• **Exercise details**:
Scan the data for "predictions" and copy the lines it appears in.

#### Source data

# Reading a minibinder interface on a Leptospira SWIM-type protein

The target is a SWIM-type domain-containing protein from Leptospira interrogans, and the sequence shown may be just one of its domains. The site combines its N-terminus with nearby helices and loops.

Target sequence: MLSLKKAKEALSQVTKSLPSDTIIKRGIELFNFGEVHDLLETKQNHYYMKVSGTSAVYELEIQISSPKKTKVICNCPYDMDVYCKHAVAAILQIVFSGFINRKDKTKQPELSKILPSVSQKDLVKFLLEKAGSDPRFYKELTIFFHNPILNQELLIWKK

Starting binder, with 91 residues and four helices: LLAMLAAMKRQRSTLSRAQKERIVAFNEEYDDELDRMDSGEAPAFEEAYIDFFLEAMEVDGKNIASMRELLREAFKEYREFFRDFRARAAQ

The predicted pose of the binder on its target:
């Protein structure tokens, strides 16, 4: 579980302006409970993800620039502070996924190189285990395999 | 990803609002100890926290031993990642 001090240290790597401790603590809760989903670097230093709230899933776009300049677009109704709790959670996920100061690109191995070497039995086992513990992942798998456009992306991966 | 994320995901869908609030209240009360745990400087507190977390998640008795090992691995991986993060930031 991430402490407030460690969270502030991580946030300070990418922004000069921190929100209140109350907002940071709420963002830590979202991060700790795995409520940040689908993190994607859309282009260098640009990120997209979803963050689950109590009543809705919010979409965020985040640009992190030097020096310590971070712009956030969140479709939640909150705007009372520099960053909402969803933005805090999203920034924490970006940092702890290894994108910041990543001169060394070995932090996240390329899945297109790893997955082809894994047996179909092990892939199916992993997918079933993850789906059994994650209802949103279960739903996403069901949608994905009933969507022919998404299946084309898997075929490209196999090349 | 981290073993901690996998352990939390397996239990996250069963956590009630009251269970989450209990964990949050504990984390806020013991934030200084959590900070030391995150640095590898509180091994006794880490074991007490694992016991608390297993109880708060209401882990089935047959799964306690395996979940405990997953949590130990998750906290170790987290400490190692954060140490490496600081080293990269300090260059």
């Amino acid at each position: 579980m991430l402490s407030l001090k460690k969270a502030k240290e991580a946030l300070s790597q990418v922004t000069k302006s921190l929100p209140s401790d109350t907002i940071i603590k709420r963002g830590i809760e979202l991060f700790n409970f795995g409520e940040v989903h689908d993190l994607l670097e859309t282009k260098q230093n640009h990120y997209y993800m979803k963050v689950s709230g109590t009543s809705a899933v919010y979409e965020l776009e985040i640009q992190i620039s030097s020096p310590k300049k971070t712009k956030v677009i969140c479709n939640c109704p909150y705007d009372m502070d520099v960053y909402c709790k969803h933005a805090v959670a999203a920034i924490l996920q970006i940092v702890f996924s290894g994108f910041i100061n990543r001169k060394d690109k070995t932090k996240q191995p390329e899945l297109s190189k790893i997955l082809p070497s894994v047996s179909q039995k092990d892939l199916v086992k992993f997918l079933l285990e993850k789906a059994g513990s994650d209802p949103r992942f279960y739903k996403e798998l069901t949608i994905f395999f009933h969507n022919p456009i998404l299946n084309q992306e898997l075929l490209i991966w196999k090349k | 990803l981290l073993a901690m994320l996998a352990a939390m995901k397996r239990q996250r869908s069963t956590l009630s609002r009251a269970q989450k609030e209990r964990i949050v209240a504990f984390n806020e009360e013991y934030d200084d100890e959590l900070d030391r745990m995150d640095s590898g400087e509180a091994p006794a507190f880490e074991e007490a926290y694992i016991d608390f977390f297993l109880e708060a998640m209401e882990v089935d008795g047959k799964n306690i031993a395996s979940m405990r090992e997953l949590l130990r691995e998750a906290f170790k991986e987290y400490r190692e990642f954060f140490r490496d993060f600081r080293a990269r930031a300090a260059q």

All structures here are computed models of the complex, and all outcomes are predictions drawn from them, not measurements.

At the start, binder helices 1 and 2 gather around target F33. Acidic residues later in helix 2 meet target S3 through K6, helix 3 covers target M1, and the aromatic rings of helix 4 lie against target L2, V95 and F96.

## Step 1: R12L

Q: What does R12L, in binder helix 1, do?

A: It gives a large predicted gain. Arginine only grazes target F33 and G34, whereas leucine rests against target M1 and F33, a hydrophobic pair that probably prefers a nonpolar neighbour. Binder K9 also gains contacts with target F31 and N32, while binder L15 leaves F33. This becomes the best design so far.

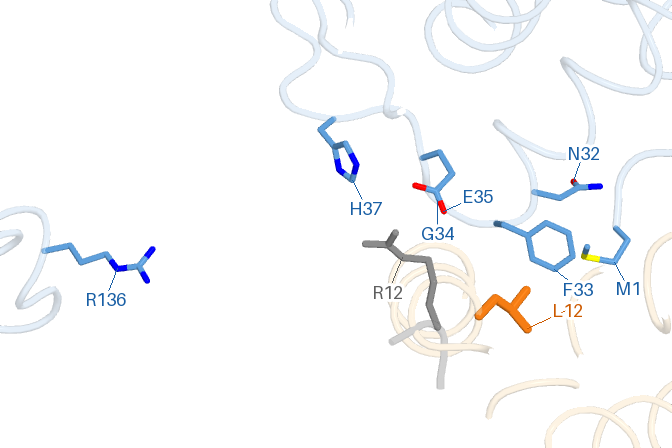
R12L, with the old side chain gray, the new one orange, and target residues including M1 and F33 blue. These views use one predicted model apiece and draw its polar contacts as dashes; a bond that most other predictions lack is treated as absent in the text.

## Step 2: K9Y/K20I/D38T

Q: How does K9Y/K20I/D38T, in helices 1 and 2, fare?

########

• **Task answer**:
All structures here are computed models of the complex, and all outcomes are predictions drawn from them, not measurements.
R12L, with the old side chain gray, the new one orange, and target residues including M1 and F33 blue. These views use one predicted model apiece and draw its polar contacts as dashes; a bond that most other predictions lack is treated as absent in the text.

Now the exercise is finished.